Automated Bellwether Smart Meter Selection via Anomaly Weighting
Find Innovative SolutionsGenerate Solutions
Solution Overview
Problem
The manual selection of bellwether smart grid meters is subjective and inefficient, often overlooking areas with developing power distribution problems and failing to adapt to changing load profiles and grid conditions.
Innovation Solution
A method and system for automatically selecting bellwether smart meters by monitoring anomalies, assigning weights to these anomalies, and continuously updating a subgroup of meters based on historical data and seasonal load profiles, using a network management system to prioritize and select meters that provide an overall health reading of the power grid.

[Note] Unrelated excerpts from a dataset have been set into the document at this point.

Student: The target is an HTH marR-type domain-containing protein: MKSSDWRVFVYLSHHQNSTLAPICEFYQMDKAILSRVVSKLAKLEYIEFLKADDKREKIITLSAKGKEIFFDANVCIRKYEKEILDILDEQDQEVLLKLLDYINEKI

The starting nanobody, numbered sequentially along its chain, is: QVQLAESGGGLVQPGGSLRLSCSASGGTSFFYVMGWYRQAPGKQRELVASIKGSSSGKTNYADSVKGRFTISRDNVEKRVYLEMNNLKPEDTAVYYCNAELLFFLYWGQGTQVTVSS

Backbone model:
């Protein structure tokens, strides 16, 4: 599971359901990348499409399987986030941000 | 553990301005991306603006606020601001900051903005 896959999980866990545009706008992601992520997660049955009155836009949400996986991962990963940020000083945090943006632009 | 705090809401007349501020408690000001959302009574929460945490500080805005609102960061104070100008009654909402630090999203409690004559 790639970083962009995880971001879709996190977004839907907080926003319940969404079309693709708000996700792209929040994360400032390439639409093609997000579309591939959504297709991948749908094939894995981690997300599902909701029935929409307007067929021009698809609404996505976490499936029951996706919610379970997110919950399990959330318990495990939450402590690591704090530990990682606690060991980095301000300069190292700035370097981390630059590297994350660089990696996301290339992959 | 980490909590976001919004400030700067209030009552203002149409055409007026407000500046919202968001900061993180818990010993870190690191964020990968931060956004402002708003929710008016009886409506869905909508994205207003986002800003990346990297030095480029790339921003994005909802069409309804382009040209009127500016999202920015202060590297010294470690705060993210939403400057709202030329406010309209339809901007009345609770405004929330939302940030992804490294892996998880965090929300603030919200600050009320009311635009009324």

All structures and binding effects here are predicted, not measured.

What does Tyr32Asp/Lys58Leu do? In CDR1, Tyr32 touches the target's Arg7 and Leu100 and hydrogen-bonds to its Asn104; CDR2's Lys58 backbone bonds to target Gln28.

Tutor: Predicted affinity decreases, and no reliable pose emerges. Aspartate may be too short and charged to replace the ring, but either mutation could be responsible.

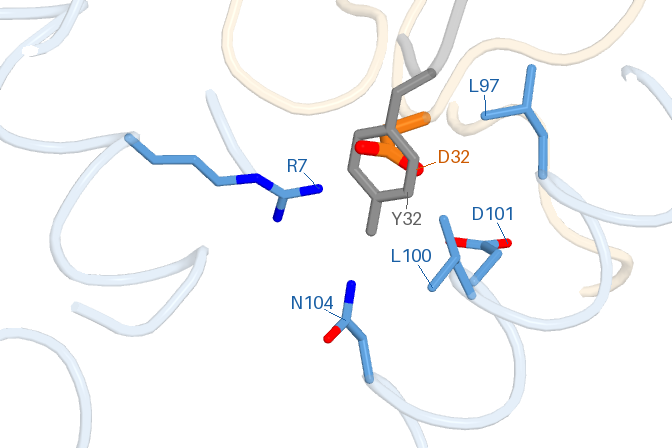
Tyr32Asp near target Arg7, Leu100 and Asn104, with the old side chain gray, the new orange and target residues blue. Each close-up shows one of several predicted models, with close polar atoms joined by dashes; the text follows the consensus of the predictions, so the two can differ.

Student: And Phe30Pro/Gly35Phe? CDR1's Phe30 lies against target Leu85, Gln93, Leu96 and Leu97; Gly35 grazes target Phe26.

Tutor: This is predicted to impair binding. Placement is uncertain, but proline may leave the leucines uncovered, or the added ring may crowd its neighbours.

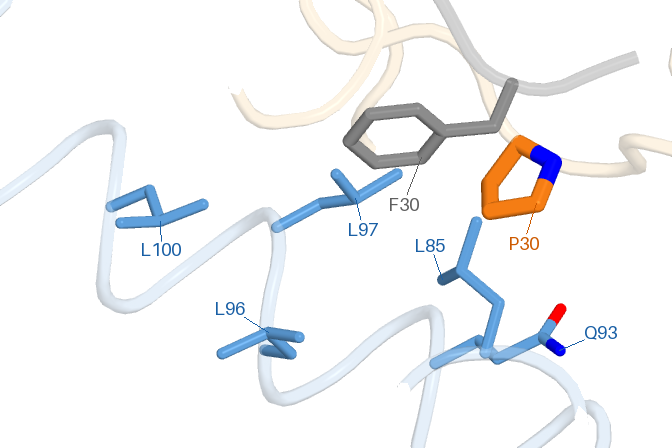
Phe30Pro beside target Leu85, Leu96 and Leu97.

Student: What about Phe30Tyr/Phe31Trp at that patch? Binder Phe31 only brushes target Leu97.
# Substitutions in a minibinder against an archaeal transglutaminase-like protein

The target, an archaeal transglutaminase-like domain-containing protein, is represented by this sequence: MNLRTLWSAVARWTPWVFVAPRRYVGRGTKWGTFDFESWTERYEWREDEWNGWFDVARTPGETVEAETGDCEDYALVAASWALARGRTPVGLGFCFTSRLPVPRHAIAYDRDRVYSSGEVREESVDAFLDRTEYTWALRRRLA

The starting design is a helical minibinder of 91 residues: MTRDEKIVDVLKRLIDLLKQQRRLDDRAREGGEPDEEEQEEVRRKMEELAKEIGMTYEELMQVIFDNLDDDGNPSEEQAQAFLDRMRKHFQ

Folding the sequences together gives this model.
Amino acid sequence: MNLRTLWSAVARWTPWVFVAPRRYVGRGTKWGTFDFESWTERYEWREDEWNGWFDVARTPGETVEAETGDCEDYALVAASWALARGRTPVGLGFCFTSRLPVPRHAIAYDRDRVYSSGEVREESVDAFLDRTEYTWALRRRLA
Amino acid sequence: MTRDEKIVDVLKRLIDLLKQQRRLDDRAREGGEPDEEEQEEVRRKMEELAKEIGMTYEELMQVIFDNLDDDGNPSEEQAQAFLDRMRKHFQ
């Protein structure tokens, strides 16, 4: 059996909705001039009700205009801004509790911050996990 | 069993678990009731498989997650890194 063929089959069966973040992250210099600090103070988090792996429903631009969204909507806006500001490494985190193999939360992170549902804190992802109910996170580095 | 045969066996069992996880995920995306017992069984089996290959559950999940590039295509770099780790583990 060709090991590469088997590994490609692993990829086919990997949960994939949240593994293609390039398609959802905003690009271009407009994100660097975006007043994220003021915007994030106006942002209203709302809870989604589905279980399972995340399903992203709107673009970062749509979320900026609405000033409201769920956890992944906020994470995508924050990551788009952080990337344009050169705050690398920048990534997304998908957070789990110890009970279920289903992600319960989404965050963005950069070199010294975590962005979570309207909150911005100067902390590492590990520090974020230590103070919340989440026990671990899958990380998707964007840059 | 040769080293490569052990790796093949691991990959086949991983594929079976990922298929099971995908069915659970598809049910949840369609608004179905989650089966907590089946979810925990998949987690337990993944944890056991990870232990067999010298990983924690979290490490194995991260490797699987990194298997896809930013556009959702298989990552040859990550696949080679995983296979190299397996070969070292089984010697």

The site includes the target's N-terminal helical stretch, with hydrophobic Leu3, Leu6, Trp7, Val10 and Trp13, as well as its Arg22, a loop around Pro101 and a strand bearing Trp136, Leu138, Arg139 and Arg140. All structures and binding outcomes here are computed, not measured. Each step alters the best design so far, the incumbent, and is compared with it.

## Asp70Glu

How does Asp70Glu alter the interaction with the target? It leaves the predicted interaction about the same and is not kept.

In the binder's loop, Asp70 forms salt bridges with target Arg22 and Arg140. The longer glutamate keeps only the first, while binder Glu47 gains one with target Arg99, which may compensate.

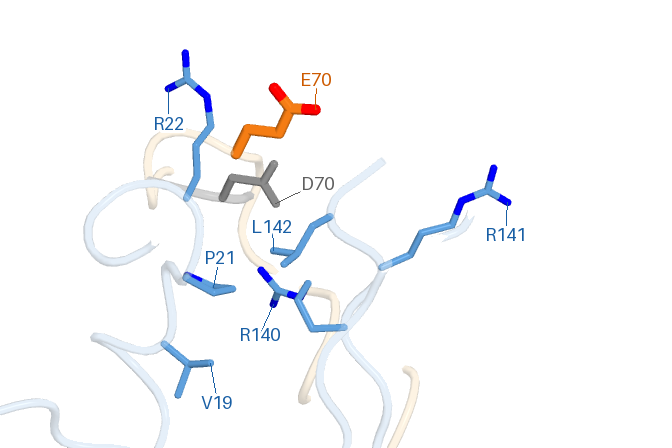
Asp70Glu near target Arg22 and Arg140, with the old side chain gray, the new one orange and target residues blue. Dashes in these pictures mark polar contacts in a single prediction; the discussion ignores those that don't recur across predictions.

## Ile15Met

Engineering Contradictions & Design Principles
Engineering Contradiction Analysis
1Ease of operation
If manual selection of bellwether meters is performed, then human judgment and flexibility are applied, but the selection becomes subjective and may overlook problematic areas
Solution Approach 1:
The patent replaces the manual mechanical selection process with an automated computer-based system that monitors smart meters and automatically identifies bellwether meters based on anomaly detection algorithms, eliminating human subjectivity while maintaining operational simplicity
Solution Approach 2:
The system enables smart meters to effectively select themselves as bellwether meters by automatically detecting their own anomalies and being identified by the monitoring system, reducing the need for manual intervention in the selection process
2Ease of manufacture
If random hand-selection of bellwether meters is performed, then implementation is simple, but the selection fails to adapt to changing load profiles and grid conditions
Solution Approach 1:
The patent implements a dynamic selection process where the system continuously monitors smart meters and automatically updates the bellwether meter list based on changing grid conditions, load profiles, and anomaly patterns, making the selection adaptive rather than static
Solution Approach 2:
The system incorporates continuous feedback loops where anomaly data from smart meters is constantly analyzed, and the bellwether meter selection is adjusted based on this feedback, enabling automatic adaptation to changing grid conditions without manual reconfiguration
3Loss of time
If manual updates of bellwether meter lists are performed at random times, then administrative effort is minimized, but the selection may overemphasize non-problematic areas and miss developing problems
Solution Approach 1:
The patent implements continuous monitoring and automatic updating of bellwether meter selections, eliminating the intermittent manual update process and ensuring that the bellwether meter list continuously reflects current grid conditions and emerging problems
Solution Approach 2:
The system performs preliminary anomaly detection and analysis on all smart meters continuously, preparing the data and identification of potential bellwether meters in advance, so that the selection is always based on current and accurate information rather than outdated manual assessments
Data Source
AI summary
A method for selection of bellwether smart meters from a plurality of smart meters in a power grid can include for at least each of a subset of the plurality of smart meters, monitoring a meter; determining at least one anomaly in the meter, in response to a determination of an anomaly in the meter, assigning a weight to the anomaly, determining a sum of weights of anomalies in the meter and selecting a sub group of the plurality of smart meters as bellwether meters.